Sunday, 5 February 2012

Budget deficits: changes, levels and risks

                One reasonable response to arguments that the UK, or US, needs less austerity and more fiscal stimulus is ‘deficits are already large’. Now there is an obvious trap here, which is that deficits in a recession are large because of the automatic stabilisers. However it remains the case that in many countries budget deficits are large even when they are cyclically corrected. Cyclical correction is a non-trivial task, and involves making judgements about output gaps which are far from easy at present, but it is better to try than to ignore the issue. The chart below plots ‘underlying’ budget deficits as calculated by the OECD in their end November 2011 Economic Outlook. (More accurately, they are the financial balance of general government as a percent of GDP corrected for the cycle and ‘one-offs’.)

Underlying budget deficits, OECD Economic Outlook Nov. 2011


                Cyclical adjustment takes a bit more than 2% of GDP off the 2010 deficit for the UK and the US, reflecting a view that the output gap was around 3.5% that year. So in 2010 cyclically adjusted budget deficits were still very large in both countries, reflecting in part a deliberate policy of fiscal stimulus. The chart also shows the underlying deficit projected for 2013. (Projected changes over these three years are smooth enough not to make the choice of particular years important.) In terms of withdrawing stimulus, or instituting austerity, the Euro area is expected to do more than the UK, and the US less than the UK. This raises a simple question: in judging the direction of policy, should we be looking at levels or changes?
The first thing to say is that we have to be careful relating budget deficits to the stance of fiscal policy because of forward looking behaviour.

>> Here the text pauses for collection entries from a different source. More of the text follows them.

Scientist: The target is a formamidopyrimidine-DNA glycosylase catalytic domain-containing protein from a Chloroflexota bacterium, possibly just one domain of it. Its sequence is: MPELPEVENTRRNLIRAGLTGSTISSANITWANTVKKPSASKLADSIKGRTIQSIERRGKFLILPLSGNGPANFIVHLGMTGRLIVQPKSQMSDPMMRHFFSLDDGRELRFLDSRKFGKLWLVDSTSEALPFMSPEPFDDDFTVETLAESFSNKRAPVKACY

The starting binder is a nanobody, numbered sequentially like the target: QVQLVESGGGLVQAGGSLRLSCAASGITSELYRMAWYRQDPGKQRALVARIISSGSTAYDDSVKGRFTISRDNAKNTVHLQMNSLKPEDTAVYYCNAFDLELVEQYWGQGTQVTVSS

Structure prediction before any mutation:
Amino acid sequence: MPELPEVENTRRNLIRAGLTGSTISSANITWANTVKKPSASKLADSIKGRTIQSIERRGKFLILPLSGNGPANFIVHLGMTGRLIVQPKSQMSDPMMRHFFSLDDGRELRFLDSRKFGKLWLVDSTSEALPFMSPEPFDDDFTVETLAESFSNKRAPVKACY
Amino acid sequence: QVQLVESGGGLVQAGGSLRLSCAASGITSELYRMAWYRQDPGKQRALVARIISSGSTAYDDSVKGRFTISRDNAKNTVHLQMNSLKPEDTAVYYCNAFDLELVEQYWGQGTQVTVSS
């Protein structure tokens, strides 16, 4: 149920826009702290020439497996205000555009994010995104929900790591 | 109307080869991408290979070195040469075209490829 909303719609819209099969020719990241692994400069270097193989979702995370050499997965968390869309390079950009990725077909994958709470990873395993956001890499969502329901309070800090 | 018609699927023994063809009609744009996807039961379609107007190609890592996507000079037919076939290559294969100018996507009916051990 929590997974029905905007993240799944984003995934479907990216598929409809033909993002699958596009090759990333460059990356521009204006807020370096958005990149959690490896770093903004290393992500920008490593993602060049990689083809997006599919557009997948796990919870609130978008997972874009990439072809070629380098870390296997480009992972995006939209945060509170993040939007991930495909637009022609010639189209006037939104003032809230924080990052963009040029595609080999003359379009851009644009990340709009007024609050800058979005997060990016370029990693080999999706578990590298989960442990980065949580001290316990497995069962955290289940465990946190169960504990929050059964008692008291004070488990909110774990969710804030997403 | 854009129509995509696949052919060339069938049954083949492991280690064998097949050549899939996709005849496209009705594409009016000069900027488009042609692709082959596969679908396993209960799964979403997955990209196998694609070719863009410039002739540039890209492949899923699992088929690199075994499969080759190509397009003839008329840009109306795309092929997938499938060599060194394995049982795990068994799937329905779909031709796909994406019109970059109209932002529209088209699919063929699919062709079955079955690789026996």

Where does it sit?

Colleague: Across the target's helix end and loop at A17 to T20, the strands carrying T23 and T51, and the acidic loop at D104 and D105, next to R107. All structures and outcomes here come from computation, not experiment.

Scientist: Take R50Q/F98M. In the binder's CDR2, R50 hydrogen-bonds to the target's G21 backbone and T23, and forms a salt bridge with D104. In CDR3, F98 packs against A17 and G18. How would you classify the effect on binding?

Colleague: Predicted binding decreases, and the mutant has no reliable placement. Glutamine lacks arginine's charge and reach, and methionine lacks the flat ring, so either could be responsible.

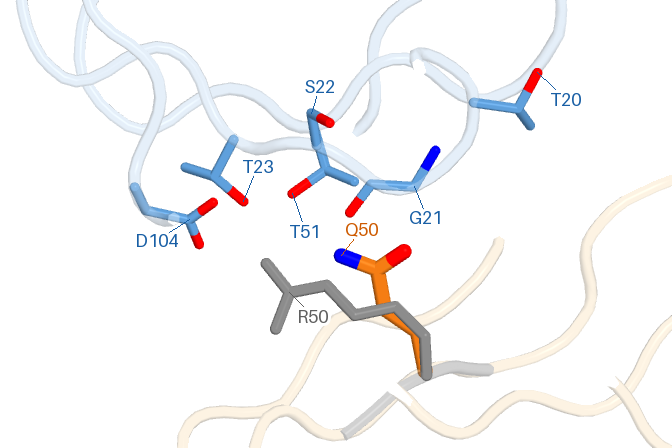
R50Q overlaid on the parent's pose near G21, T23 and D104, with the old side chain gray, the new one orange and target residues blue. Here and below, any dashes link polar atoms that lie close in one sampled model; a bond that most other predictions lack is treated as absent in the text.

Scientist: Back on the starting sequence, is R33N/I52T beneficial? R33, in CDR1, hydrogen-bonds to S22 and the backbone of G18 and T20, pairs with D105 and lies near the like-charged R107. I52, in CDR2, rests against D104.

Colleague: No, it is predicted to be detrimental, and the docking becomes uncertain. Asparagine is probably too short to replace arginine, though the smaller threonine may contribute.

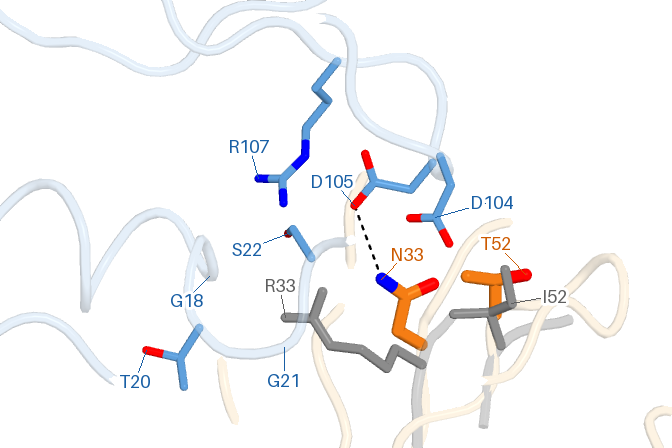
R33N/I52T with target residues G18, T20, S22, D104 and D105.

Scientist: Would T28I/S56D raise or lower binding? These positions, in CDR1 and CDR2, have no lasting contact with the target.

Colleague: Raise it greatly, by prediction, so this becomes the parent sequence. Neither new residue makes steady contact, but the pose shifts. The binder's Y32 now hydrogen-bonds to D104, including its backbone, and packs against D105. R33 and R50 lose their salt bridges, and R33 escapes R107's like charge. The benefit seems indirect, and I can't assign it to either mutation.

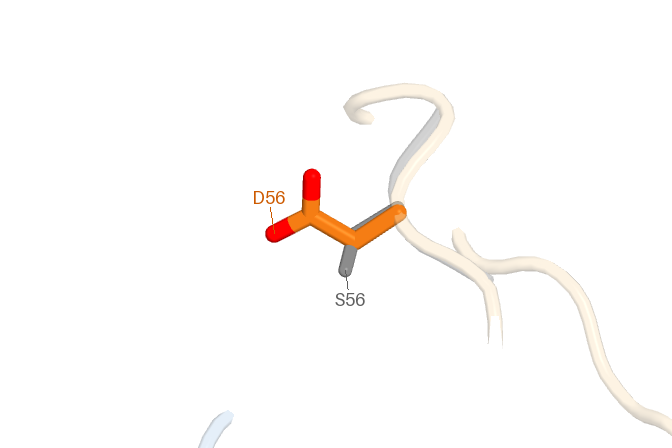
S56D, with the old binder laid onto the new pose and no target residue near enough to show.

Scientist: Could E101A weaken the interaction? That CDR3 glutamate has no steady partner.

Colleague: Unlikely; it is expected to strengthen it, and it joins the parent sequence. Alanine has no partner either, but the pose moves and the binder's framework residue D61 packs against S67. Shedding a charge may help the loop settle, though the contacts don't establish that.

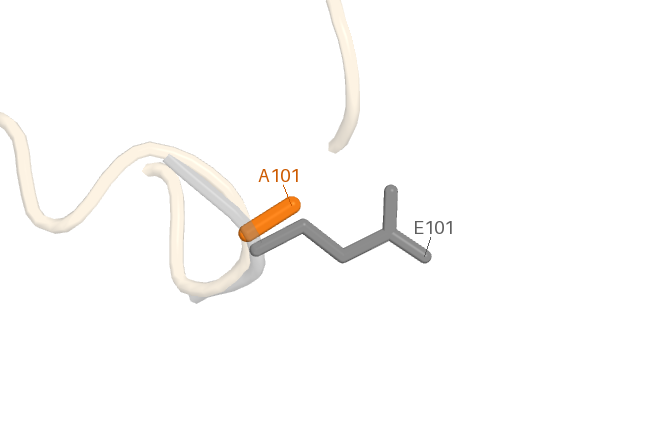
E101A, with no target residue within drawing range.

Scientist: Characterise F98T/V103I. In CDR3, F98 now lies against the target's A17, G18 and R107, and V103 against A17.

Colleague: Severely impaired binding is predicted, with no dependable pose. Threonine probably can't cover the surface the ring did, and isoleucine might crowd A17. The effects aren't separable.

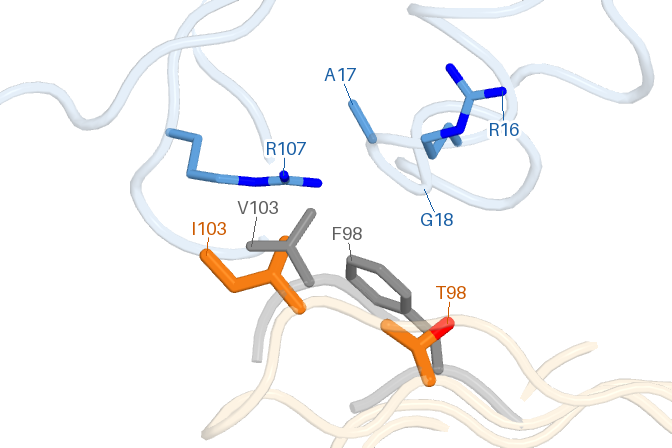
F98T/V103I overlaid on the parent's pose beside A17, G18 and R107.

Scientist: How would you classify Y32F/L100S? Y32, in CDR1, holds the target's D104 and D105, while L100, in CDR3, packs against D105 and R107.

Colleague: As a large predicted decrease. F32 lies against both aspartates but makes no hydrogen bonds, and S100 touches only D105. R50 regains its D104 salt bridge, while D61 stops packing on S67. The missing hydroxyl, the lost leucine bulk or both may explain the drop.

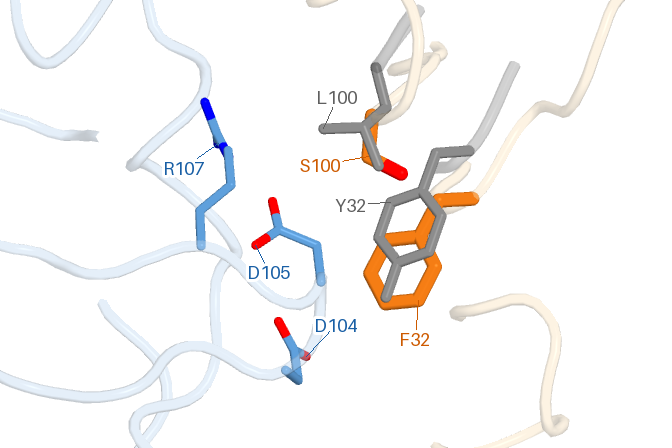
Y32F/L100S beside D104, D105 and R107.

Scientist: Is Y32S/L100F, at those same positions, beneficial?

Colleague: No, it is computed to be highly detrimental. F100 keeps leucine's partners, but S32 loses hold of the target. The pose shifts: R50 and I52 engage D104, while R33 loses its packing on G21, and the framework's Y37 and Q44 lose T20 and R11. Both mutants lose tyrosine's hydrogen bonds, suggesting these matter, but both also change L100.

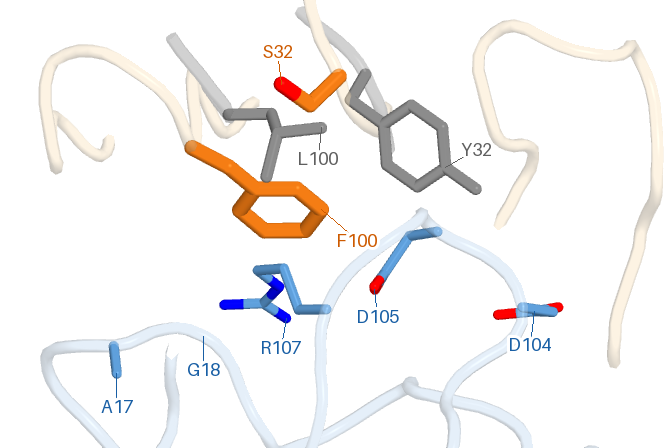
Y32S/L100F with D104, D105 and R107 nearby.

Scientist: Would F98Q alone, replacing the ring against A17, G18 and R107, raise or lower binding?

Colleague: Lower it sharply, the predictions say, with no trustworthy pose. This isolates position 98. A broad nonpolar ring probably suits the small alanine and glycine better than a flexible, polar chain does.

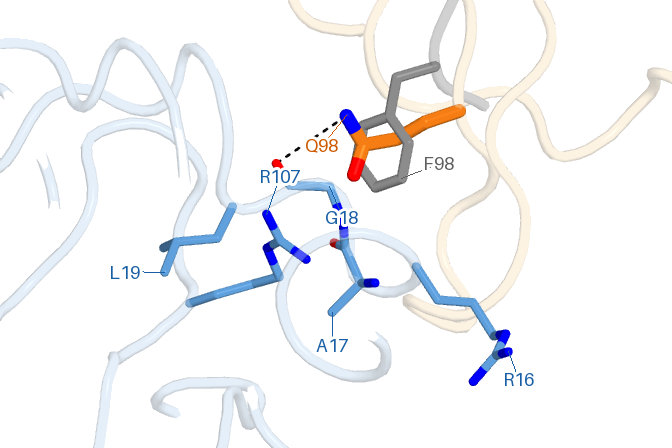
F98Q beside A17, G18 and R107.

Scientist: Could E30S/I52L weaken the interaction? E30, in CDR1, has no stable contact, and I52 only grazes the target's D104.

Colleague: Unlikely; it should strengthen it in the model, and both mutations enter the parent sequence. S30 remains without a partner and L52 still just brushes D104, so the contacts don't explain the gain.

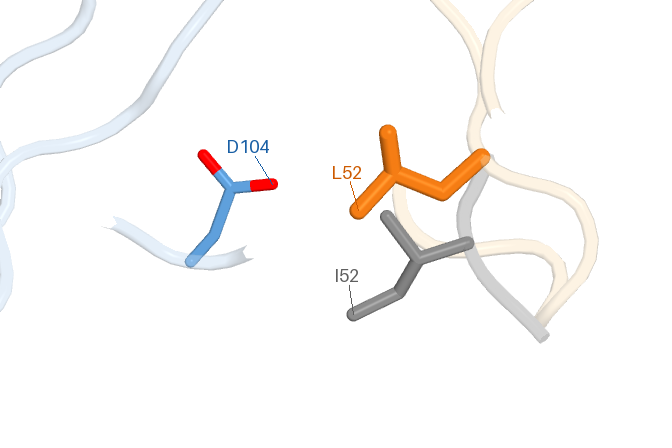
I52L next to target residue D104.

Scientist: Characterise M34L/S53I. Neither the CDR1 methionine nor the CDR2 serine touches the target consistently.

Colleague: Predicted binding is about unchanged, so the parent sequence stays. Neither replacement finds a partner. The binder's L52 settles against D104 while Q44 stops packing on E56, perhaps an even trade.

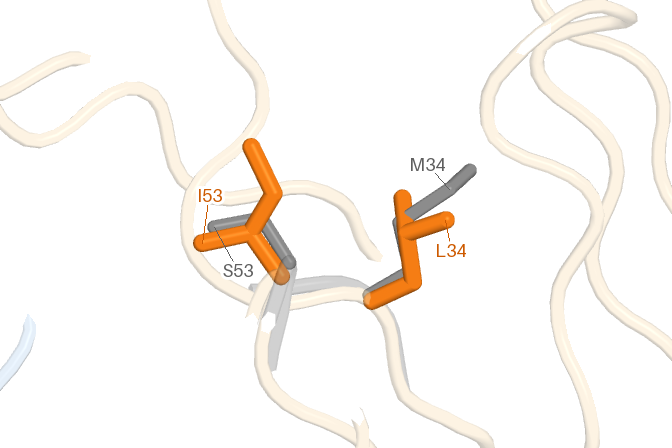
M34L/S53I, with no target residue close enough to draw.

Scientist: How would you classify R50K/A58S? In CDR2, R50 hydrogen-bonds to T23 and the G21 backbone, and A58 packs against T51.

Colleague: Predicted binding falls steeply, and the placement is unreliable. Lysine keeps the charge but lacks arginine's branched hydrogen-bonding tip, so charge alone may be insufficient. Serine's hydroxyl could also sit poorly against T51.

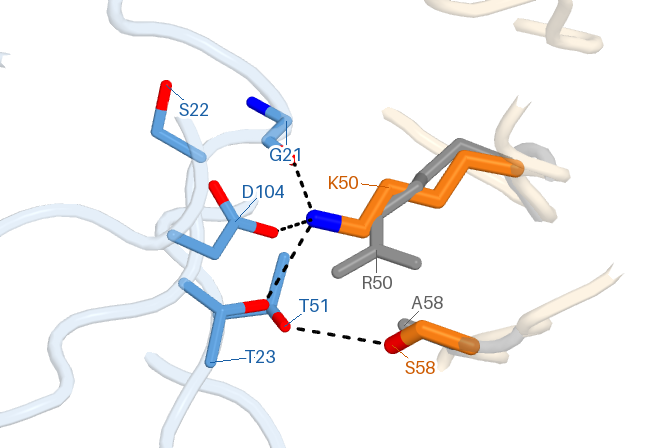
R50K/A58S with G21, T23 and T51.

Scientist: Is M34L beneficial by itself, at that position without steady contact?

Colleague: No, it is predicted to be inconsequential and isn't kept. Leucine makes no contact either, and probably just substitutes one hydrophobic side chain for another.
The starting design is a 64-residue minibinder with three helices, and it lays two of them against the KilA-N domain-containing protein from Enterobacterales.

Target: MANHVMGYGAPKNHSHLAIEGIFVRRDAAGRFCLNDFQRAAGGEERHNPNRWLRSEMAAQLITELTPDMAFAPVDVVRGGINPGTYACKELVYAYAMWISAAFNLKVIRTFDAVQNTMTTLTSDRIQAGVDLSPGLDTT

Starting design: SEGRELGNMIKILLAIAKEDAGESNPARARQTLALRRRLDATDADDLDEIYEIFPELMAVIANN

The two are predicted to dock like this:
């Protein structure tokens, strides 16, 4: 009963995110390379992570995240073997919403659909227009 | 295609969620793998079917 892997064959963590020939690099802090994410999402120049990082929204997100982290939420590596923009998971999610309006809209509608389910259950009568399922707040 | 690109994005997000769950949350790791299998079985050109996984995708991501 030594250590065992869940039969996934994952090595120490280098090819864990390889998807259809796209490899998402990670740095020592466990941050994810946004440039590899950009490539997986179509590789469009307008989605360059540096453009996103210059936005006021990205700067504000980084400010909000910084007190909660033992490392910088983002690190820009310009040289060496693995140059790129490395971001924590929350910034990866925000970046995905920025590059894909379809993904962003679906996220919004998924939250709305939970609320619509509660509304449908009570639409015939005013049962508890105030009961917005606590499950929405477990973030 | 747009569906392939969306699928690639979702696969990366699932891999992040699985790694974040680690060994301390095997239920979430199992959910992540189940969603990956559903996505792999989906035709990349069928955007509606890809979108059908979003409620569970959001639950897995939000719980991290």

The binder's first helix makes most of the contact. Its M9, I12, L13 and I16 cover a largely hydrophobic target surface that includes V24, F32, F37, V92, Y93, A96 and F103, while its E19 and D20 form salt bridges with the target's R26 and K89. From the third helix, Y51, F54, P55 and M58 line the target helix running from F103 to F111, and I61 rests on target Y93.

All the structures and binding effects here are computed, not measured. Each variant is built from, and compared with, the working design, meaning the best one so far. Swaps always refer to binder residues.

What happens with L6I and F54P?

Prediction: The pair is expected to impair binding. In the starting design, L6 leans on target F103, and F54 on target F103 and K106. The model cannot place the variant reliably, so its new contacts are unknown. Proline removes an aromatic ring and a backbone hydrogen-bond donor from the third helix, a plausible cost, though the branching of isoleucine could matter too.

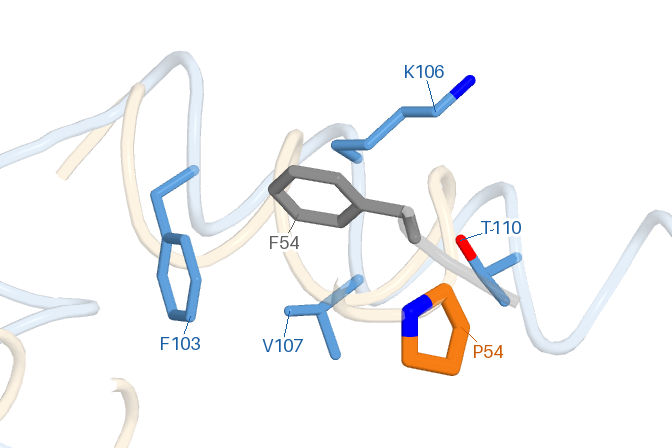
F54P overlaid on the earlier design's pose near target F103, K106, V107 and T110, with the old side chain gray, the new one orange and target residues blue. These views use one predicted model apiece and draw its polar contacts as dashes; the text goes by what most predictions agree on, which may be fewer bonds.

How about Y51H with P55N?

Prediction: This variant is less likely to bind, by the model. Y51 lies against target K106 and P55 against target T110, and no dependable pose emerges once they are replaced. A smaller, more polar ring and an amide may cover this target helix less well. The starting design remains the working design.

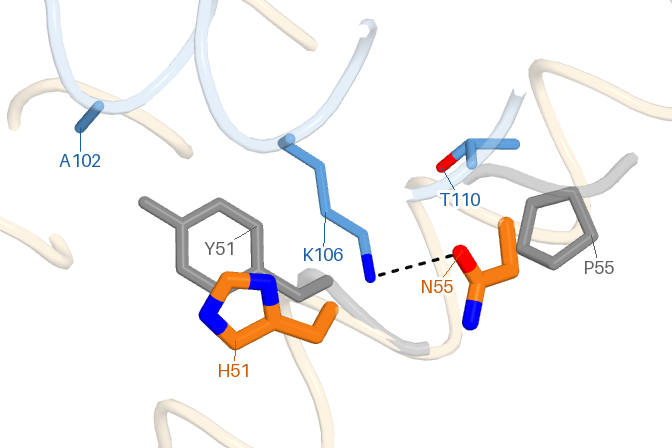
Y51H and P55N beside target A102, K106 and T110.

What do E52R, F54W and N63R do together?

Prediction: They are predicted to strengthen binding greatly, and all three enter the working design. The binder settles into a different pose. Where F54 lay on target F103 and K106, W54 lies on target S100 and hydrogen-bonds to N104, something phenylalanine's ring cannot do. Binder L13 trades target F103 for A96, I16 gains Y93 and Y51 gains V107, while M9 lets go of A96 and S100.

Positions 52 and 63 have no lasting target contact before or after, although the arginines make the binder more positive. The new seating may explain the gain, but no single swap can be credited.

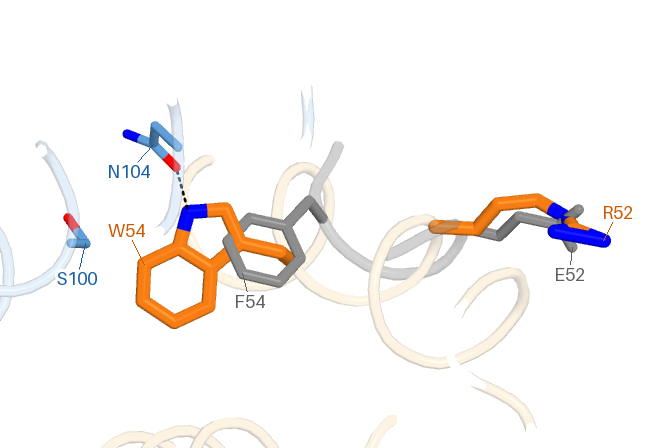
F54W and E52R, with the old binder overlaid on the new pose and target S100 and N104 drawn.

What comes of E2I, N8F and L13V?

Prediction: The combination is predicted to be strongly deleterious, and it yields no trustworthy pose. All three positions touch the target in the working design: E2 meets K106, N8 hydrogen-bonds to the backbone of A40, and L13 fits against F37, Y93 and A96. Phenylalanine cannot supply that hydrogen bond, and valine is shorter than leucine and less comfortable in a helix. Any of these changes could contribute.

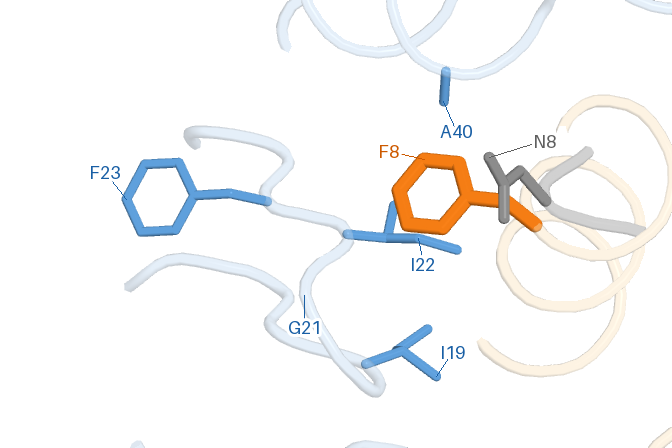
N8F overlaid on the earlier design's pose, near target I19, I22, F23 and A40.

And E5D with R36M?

Suppose the government permanently increases spending, and finances this initially through debt, but Ricardian Equivalence holds. In that case we would get a budget deficit, which generates a matching private sector surplus because consumption falls, and there is no stimulus to aggregate demand. Perhaps a more relevant example in the current situation might be that the government promises to gradually reduce spending, making the current level of taxes eventually sustainable, but the private sector does not believe this, and instead expects taxes to be raised in the future. In this case consumers would save more to help pay for the expected increase in taxes. Once again there is no stimulus, this time because the government is not believed.
                For the sake of argument let’s put those concerns to one side, and assume in the case of the UK that long term plans to reduce spending without raising taxes are credible. We have a large private sector surplus not because consumers are saving to pay for future tax increases, but because they are increasing their precautionary saving, or because those that want to borrow cannot do so because banks are restricting lending. In that case, the question about levels or changes in deficits depends on what is likely to happen to private sector demand. If the private sector is expected to continue to save in this way, then we have the same demand gap, but less of it is filled by the public sector, so aggregate demand and output fall. In that sense fiscal policy is restrictive because deficits are falling. However if the increase in private saving is expected to come to an end, which it should at some point, then it is appropriate that the public deficit also declines at some point.
                It is all a question of timing, which of course is uncertain. However this uncertainty gives us a very strong argument for not reducing the size of public sector deficits too quickly. If high levels of private savings continue in the short term, then the appropriate policy is to maintain large deficits. But what if the private sector starts spending again? Will that not mean we have too much demand? Two points here. First, when there is a large degree of spare capacity, we can probably tolerate quite rapid growth in demand for a time, without this being inflationary. In fact it is a good thing, because we get rid of unutilised resources sooner. Second, if demand growth is too rapid and inflation rises (and we cannot cut government spending quickly enough because of well known institutional and implementation lags), then we can use monetary policy to cool things down.
We have an asymmetry of risks. If fiscal policy is too expansionary, we have monetary policy as a fall back. However, because of the zero bound for interest rates and uncertainty over the effectiveness of Quantitative Easing, we do not have a similar insurance policy if fiscal policy is tightened too quickly.
                This is why I think the speed of fiscal tightening implied by the chart above is too rapid. In the UK in 2010, for example, there was a clear risk that private sector demand would not pick up in 2011. The risk coming from the Eurozone was also apparent. In these circumstances, the prudent policy option was not to scale back public spending too rapidly, because there was no insurance policy in place if these risks materialised. They did materialise, and UK growth stalled. The Eurozone is making exactly the same mistake, in perhaps a bigger way.
                Now I have not mentioned the risks associated with rising debt, which is something I’ve discussed elsewhere. However one simple point is worth making again and again. If the recession reflects additional net saving by the private sector, they want to hold more assets. Furthermore, given the character of the recession, they want to hold relatively safe assets. There is a literature on the current shortage of safe assets. Budget deficits provide those assets, but still interest rates on debt are falling outside the Eurozone because there are not enough of them. This too points to budget deficits being cut too quickly.